Page last updated at 15:22 GMT, Thursday, 9 October 2008 16:22 UK

Council fined over theatre safety

Lyric theatre
The Lyric, Carmarthen was hosting an Urdd eisteddfod show

A council has been fined a maximum 45,000 after a teacher fell down a lift shaft backstage at a theatre while preparing for the Urdd eisteddfod.

Gareth Williams suffered serious facial and arm injuries at the Lyric Theatre, Carmarthen in May 2007.

Carmarthenshire Council admitted three charges under the Health and Safety at Work Act, before Llanelli Magistrates.

The council, which must also pay 7,712 costs, acted immediately to address the issues, the court was told.

The court heard Mr Williams, a teacher from outside the county, had volunteered to act as a stage manager during the youth cultural festival.

The council fell well short of the standards it would have expected other businesses to have met
Dale Collins, prosecuting

On 21 May 2007 he was at the council-run theatre for a technical rehearsal. He fell 2.5m down the shaft at the back of the stage, suffering injuries which still require a further operation to his wrist.

The shaft was used for a scissor lift to raise props and equipment from a basement.

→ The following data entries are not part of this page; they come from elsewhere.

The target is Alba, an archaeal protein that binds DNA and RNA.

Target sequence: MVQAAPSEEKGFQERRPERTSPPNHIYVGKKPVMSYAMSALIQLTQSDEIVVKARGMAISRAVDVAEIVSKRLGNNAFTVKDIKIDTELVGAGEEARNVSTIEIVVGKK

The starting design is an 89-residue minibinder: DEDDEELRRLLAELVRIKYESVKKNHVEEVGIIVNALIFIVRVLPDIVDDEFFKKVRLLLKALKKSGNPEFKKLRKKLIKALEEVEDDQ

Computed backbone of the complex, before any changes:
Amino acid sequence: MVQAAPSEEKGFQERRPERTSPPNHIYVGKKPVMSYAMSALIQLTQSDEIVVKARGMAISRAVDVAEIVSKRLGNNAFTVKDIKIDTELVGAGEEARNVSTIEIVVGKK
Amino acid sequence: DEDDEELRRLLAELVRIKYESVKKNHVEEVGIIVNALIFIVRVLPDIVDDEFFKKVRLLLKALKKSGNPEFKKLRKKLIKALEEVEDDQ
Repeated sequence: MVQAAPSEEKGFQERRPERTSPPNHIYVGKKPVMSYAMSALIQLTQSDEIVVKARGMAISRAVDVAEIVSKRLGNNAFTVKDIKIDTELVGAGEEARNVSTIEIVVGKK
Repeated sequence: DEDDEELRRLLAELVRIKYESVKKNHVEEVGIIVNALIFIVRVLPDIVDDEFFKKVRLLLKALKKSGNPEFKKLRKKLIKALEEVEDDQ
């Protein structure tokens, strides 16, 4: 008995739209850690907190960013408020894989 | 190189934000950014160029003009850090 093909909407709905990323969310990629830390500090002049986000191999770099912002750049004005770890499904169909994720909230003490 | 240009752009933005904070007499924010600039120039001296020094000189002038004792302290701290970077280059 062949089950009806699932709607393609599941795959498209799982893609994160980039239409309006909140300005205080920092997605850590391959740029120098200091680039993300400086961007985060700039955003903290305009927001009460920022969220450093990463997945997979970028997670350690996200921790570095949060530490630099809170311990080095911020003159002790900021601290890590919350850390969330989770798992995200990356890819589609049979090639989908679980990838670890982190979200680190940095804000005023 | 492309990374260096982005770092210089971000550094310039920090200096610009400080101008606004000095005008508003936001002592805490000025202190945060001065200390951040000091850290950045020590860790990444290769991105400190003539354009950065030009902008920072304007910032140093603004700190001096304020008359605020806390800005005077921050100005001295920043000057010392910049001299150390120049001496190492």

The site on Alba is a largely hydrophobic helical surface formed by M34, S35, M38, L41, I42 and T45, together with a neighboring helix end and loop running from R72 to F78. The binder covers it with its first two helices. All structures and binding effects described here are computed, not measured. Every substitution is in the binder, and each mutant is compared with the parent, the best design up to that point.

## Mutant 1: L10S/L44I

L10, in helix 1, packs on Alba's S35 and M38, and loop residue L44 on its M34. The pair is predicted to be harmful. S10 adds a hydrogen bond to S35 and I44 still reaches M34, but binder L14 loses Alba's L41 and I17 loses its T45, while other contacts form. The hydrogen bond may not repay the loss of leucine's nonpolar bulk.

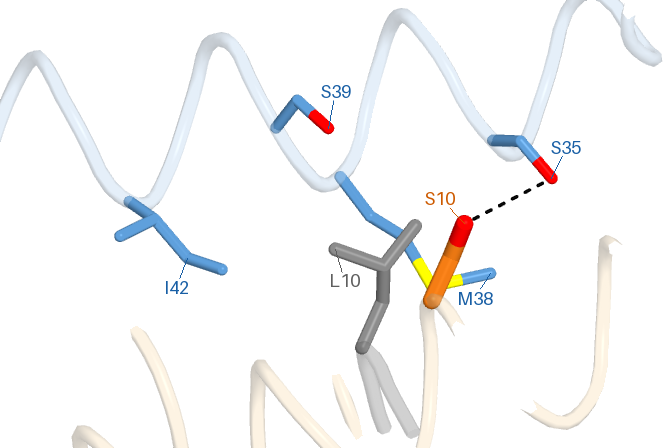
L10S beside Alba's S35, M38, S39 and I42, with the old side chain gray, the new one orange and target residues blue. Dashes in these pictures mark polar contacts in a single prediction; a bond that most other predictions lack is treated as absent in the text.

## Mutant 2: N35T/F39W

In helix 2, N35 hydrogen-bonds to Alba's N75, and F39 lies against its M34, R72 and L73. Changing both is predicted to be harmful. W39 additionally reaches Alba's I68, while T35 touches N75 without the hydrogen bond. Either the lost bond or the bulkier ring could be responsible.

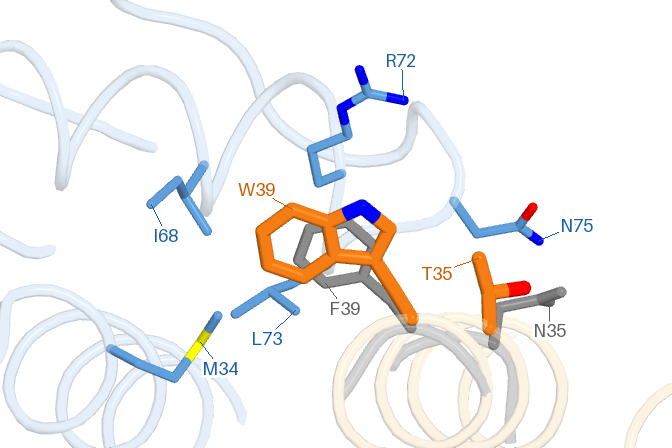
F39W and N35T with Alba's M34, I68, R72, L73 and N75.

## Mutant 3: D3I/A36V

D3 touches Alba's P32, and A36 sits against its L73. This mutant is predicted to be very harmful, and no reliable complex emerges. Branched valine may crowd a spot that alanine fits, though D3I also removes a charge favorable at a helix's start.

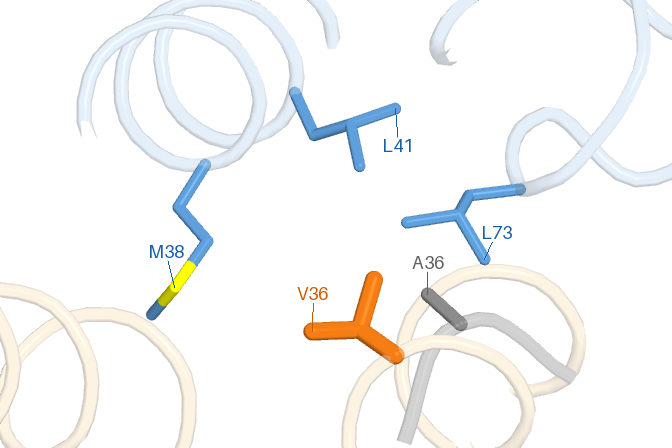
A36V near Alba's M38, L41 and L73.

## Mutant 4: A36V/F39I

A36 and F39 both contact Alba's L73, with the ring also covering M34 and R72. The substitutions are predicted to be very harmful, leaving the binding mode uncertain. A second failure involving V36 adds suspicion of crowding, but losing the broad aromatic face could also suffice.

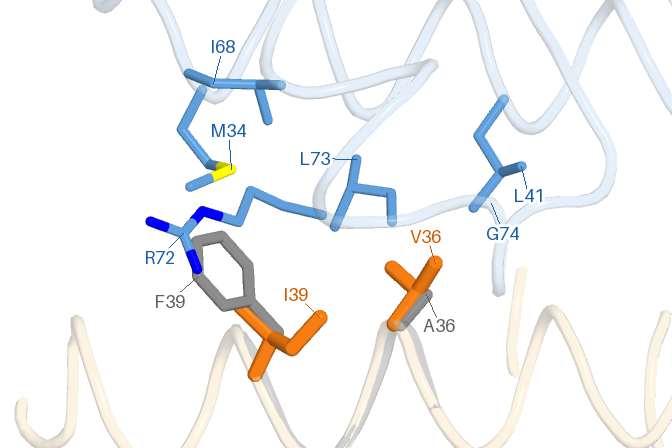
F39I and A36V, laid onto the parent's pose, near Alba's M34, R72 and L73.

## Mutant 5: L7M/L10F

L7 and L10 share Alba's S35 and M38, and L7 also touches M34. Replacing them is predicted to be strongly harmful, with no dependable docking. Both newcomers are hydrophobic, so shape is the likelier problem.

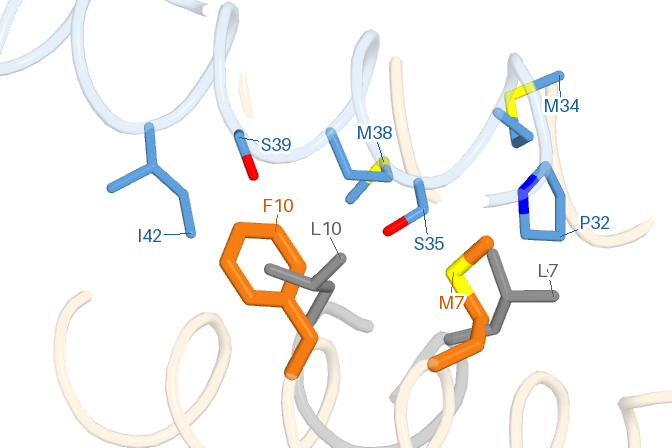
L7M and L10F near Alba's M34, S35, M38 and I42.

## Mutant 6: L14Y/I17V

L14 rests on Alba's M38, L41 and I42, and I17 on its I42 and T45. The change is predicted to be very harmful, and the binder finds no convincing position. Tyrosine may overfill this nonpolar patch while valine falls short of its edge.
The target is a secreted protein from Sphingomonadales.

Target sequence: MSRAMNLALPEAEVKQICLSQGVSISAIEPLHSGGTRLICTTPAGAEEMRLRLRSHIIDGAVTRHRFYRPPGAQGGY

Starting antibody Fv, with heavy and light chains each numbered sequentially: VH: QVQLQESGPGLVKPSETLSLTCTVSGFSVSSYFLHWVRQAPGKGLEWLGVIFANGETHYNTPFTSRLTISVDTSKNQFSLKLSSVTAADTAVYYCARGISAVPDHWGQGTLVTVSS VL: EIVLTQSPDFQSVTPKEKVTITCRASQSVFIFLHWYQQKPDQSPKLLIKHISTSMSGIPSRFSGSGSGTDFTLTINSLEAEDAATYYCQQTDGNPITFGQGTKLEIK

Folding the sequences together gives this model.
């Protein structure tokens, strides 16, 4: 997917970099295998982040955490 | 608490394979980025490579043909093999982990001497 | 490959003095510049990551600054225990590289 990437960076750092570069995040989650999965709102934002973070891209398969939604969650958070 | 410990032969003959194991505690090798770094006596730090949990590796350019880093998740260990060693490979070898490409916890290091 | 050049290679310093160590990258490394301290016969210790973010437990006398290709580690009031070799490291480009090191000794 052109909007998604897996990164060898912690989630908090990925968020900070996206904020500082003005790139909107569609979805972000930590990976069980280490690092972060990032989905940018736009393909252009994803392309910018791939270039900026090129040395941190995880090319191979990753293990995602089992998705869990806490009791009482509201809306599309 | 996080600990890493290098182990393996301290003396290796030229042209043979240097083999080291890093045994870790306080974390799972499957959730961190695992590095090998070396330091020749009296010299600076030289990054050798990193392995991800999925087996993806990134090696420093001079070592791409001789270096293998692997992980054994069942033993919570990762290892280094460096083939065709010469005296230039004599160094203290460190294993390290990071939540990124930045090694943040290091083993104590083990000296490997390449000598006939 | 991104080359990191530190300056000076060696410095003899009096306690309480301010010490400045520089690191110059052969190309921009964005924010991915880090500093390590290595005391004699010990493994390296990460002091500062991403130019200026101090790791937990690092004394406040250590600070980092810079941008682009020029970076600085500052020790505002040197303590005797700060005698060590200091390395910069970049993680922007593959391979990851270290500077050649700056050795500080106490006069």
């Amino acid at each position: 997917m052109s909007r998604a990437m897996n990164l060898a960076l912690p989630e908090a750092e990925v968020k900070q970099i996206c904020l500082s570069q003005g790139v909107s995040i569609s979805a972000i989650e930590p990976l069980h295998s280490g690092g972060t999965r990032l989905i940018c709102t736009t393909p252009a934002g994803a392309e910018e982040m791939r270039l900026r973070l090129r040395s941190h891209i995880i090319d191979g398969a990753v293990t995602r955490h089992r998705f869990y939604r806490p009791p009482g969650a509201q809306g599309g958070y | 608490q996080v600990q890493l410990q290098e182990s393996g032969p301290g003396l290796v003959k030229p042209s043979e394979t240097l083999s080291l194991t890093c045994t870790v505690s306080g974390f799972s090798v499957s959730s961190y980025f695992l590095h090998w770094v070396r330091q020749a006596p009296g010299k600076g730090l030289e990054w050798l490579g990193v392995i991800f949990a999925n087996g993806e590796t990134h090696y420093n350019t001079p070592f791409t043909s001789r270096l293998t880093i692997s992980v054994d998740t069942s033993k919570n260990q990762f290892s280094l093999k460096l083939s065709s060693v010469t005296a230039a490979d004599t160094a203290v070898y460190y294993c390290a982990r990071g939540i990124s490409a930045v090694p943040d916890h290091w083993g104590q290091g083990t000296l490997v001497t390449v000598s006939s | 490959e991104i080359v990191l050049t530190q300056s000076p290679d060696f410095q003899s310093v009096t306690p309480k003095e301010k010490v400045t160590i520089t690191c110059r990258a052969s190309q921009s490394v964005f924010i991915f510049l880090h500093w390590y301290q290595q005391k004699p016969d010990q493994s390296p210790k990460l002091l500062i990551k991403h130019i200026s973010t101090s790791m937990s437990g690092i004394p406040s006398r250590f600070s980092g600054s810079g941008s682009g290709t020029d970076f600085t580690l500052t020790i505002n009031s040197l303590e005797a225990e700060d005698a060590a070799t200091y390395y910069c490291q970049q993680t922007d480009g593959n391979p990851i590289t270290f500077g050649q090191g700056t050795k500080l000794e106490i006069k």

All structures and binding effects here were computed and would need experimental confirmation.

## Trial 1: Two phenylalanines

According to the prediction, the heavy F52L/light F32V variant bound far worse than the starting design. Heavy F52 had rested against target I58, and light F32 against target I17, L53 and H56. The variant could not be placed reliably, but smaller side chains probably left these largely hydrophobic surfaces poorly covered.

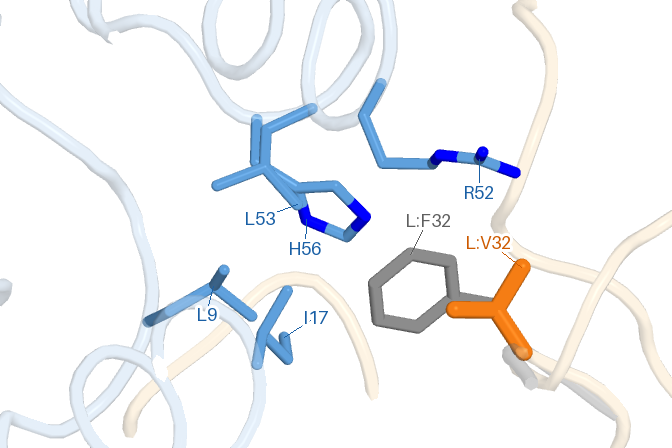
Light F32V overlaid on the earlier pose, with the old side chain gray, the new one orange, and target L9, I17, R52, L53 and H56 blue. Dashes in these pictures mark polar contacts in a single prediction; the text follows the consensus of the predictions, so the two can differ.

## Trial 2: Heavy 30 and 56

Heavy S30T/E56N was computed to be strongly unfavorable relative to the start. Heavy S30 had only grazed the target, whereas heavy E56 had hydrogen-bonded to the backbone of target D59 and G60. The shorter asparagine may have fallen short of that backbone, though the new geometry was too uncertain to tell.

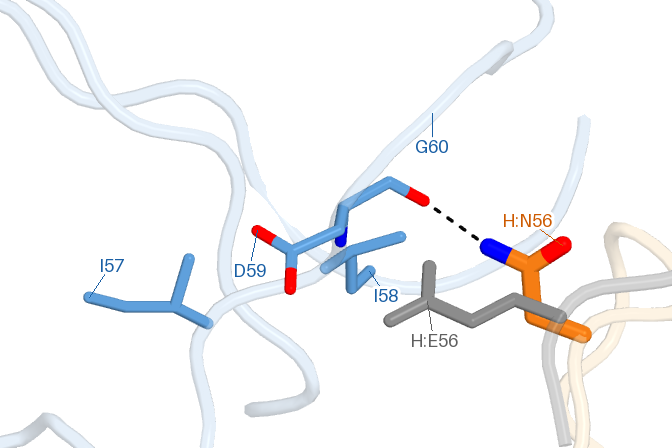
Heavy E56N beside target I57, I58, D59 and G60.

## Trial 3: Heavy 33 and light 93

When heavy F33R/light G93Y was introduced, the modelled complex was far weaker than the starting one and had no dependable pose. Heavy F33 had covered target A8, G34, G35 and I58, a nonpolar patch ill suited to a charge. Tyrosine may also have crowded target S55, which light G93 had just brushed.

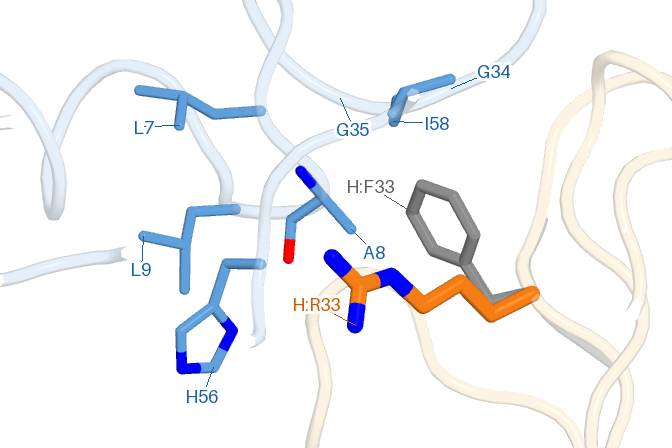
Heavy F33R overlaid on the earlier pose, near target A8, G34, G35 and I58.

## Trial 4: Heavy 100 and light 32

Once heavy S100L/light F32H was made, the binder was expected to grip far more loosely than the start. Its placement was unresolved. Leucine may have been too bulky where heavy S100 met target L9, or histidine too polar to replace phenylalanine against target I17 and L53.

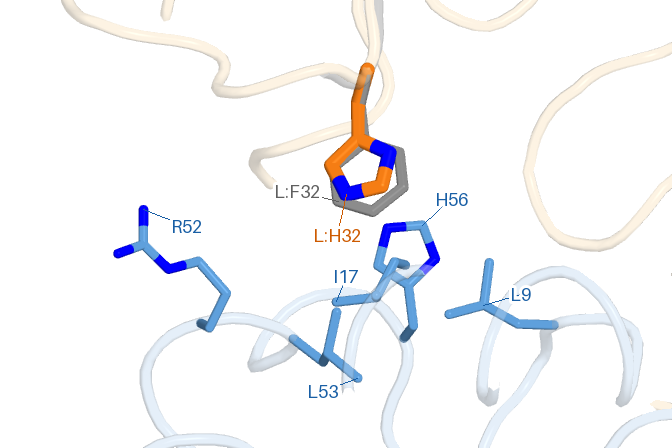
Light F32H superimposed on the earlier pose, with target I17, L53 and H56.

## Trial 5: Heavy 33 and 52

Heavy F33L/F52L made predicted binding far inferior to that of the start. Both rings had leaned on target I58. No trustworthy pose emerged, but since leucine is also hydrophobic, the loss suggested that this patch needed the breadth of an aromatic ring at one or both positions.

Prosecuting Dale Collins said wooden boards, usually used to cover the hole, were not in place and there were no barriers or gates around it.


Furthermore the lift had not been properly maintained, had not been subject to a risk assessment and no employee or contractor had been trained to use it.

Following the incident, it was condemned by the council's insurers.

Mr Collins said the incident was all the more serious as Carmarthenshire Council was the enforcing authority for health and safety issues in the county.

"The council fell well short of the standards it would have expected other businesses to have met," he said.

The council pleaded guilty to failing to ensure the safety of employees and non-employees and failing to ensure the equipment was properly maintained.

In mitigation, Dafydd Enoch said the authority acted immediately to address the issue.

He said overall the council, which employs 10,000 staff, had an excellent safety record.

Sentencing the council to the maximum fine available to them, chair of the magistrates, Francis Neville, said: "The risk in this case was one of death."